*EXERCISE BRIEF*. Reproduce exactly, and nothing but, the lines between the one with "Researcher: How does" and the end of the entries, both ends included.

-*-

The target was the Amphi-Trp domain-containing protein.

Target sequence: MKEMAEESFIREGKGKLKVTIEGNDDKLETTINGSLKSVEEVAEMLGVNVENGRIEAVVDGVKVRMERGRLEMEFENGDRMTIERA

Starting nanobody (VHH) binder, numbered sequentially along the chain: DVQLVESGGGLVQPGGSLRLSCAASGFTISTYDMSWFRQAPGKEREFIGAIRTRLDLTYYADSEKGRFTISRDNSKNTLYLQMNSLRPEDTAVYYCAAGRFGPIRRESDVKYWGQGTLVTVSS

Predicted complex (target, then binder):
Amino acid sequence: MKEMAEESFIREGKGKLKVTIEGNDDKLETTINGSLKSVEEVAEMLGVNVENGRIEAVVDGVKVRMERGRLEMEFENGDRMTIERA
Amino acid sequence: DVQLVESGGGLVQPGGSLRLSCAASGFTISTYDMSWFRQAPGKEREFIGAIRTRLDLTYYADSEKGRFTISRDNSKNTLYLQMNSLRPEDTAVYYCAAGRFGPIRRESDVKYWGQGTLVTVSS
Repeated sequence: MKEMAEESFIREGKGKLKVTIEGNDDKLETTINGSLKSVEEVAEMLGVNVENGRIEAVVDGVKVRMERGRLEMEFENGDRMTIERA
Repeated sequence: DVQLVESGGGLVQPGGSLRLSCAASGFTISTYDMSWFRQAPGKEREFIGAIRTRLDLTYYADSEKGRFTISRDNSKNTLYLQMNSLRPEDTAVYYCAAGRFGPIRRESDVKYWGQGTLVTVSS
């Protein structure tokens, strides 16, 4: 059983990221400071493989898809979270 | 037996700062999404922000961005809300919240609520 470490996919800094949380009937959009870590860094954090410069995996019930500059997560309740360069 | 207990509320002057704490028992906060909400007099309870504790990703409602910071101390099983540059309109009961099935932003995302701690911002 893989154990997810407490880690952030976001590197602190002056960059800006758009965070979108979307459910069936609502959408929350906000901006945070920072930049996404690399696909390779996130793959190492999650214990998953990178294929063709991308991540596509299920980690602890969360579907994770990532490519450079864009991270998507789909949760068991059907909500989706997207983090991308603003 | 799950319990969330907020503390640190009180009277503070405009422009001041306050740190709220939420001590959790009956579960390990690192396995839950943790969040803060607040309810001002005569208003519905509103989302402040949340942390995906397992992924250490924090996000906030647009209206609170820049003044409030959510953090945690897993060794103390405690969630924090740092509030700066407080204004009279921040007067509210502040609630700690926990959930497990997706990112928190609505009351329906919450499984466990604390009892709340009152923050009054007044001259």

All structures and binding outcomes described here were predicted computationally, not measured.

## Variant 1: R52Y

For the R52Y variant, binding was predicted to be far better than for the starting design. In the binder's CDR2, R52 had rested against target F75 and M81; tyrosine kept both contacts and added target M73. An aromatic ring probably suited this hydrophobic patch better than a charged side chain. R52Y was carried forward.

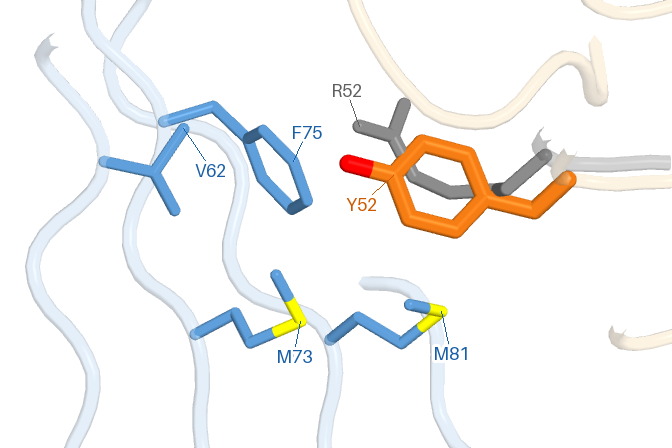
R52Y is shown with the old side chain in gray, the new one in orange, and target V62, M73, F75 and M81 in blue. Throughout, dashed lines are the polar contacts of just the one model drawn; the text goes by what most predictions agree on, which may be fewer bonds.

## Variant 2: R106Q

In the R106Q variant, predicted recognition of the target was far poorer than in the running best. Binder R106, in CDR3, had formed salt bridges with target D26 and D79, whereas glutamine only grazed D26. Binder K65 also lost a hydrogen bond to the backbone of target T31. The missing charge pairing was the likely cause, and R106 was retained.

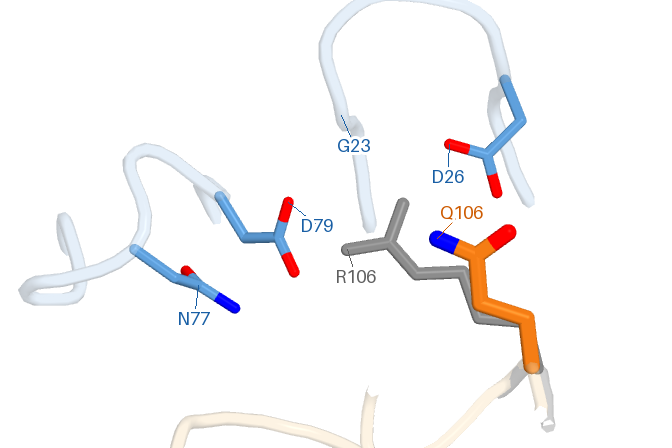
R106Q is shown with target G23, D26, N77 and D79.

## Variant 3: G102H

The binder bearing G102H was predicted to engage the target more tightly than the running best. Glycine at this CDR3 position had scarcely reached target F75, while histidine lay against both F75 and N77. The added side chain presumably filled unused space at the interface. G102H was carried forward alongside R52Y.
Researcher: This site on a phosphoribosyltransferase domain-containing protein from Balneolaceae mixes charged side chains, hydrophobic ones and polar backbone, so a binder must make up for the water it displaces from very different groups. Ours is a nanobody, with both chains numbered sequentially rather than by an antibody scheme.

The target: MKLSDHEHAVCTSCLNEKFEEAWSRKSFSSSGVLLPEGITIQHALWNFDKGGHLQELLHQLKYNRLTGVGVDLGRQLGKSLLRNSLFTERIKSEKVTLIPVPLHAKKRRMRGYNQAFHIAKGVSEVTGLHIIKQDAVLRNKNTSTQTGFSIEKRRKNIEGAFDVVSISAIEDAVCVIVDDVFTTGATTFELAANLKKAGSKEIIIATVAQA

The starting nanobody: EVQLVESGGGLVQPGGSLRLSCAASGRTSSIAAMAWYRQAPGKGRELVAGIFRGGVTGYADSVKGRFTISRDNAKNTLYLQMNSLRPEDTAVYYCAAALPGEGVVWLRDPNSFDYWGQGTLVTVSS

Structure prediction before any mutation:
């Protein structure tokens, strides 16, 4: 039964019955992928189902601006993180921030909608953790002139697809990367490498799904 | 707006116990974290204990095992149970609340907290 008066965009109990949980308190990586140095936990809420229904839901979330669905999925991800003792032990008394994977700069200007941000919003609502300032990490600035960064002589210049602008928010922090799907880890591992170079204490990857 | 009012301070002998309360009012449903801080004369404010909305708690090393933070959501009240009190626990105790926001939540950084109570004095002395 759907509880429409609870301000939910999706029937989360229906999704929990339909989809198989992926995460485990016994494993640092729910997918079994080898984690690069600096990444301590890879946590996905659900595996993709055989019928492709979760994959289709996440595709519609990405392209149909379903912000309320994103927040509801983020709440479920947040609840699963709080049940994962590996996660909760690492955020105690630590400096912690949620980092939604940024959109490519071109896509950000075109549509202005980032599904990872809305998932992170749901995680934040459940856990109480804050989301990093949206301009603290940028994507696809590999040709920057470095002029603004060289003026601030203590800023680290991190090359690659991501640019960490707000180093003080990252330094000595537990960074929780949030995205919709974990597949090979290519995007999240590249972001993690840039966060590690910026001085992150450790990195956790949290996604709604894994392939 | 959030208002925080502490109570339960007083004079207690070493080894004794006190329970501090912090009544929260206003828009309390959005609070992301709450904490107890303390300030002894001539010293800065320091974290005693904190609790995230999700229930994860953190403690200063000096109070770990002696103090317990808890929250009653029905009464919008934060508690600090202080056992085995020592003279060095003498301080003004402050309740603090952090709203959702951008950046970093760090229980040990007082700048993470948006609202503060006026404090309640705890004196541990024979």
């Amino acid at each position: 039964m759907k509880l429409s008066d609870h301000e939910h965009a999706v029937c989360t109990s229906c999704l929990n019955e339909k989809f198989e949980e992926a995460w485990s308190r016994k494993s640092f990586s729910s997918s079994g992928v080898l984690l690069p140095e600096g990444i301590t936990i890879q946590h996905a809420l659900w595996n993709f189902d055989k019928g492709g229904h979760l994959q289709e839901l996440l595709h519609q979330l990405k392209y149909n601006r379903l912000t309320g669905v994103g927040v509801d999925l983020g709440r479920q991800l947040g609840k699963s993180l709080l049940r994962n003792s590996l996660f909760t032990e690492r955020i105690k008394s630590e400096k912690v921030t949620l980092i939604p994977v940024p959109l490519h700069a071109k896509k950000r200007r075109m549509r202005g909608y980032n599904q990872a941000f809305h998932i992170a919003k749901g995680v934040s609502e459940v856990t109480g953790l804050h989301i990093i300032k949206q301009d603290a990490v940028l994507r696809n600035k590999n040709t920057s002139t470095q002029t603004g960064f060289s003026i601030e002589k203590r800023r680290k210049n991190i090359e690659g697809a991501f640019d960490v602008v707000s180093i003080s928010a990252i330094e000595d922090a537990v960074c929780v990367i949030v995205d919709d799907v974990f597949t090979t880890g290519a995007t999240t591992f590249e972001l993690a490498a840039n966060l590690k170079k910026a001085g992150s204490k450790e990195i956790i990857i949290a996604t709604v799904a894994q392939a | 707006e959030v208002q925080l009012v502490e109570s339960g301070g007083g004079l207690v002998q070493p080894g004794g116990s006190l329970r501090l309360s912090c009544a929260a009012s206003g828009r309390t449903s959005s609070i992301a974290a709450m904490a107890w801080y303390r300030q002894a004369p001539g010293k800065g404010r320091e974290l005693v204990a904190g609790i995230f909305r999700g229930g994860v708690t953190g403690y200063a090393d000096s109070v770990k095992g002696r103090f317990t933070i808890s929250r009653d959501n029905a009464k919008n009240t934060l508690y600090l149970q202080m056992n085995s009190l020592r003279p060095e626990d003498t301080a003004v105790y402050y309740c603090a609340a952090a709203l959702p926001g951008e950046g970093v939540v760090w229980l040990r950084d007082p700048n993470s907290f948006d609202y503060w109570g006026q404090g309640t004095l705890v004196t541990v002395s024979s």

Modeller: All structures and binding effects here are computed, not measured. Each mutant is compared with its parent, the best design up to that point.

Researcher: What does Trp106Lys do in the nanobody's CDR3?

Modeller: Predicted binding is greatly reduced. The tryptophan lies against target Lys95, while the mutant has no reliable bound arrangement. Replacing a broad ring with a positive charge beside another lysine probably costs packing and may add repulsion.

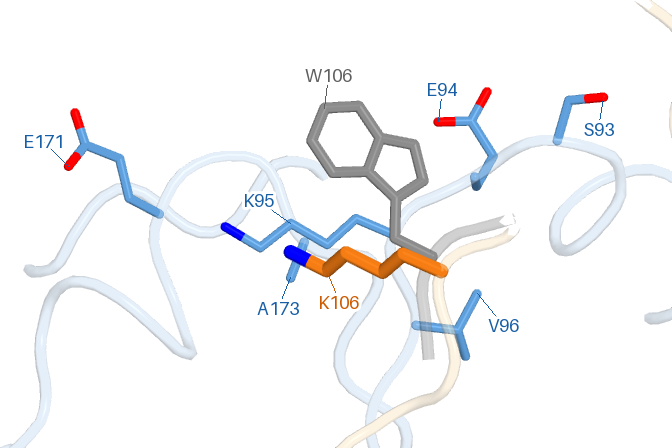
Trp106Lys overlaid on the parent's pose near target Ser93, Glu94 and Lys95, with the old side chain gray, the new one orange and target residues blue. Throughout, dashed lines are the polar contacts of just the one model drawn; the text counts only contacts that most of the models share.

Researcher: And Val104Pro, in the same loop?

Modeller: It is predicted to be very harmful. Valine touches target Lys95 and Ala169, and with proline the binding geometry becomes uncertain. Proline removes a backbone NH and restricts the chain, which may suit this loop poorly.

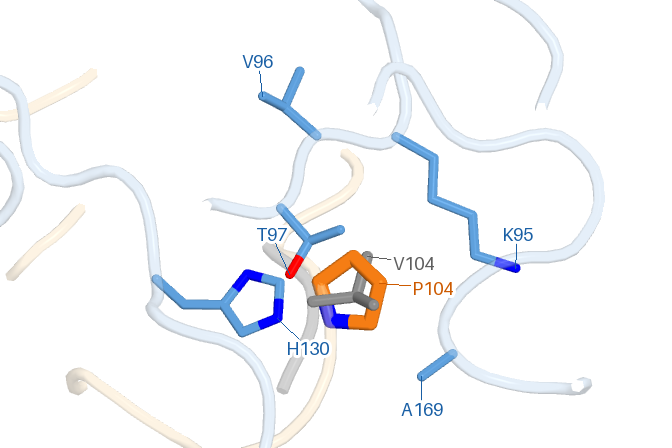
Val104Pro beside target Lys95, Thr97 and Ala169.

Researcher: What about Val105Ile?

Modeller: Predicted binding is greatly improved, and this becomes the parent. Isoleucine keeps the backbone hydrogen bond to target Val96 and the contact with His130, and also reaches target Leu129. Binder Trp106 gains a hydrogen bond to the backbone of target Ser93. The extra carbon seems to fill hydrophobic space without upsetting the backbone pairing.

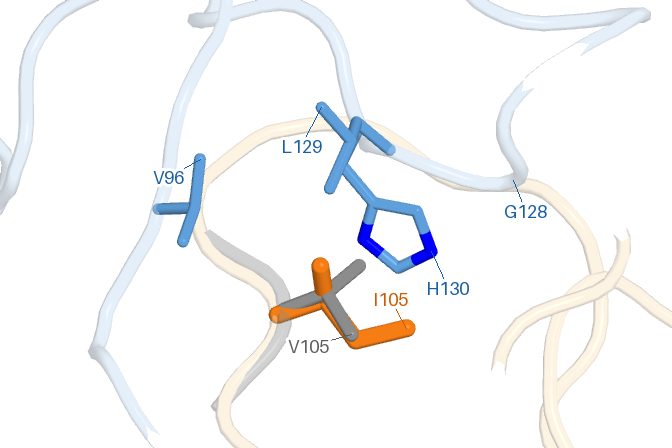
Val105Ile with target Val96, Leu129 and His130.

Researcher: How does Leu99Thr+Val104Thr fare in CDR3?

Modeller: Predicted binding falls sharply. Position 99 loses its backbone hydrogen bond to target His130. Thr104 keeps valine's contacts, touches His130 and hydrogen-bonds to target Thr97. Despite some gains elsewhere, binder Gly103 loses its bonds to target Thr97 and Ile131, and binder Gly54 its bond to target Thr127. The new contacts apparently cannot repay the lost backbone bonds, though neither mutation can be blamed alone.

-*-

*REPLY TO THE TASK*.
Researcher: How does Leu99Thr+Val104Thr fare in CDR3?

Modeller: Predicted binding falls sharply. Position 99 loses its backbone hydrogen bond to target His130. Thr104 keeps valine's contacts, touches His130 and hydrogen-bonds to target Thr97. Despite some gains elsewhere, binder Gly103 loses its bonds to target Thr97 and Ile131, and binder Gly54 its bond to target Thr127. The new contacts apparently cannot repay the lost backbone bonds, though neither mutation can be blamed alone.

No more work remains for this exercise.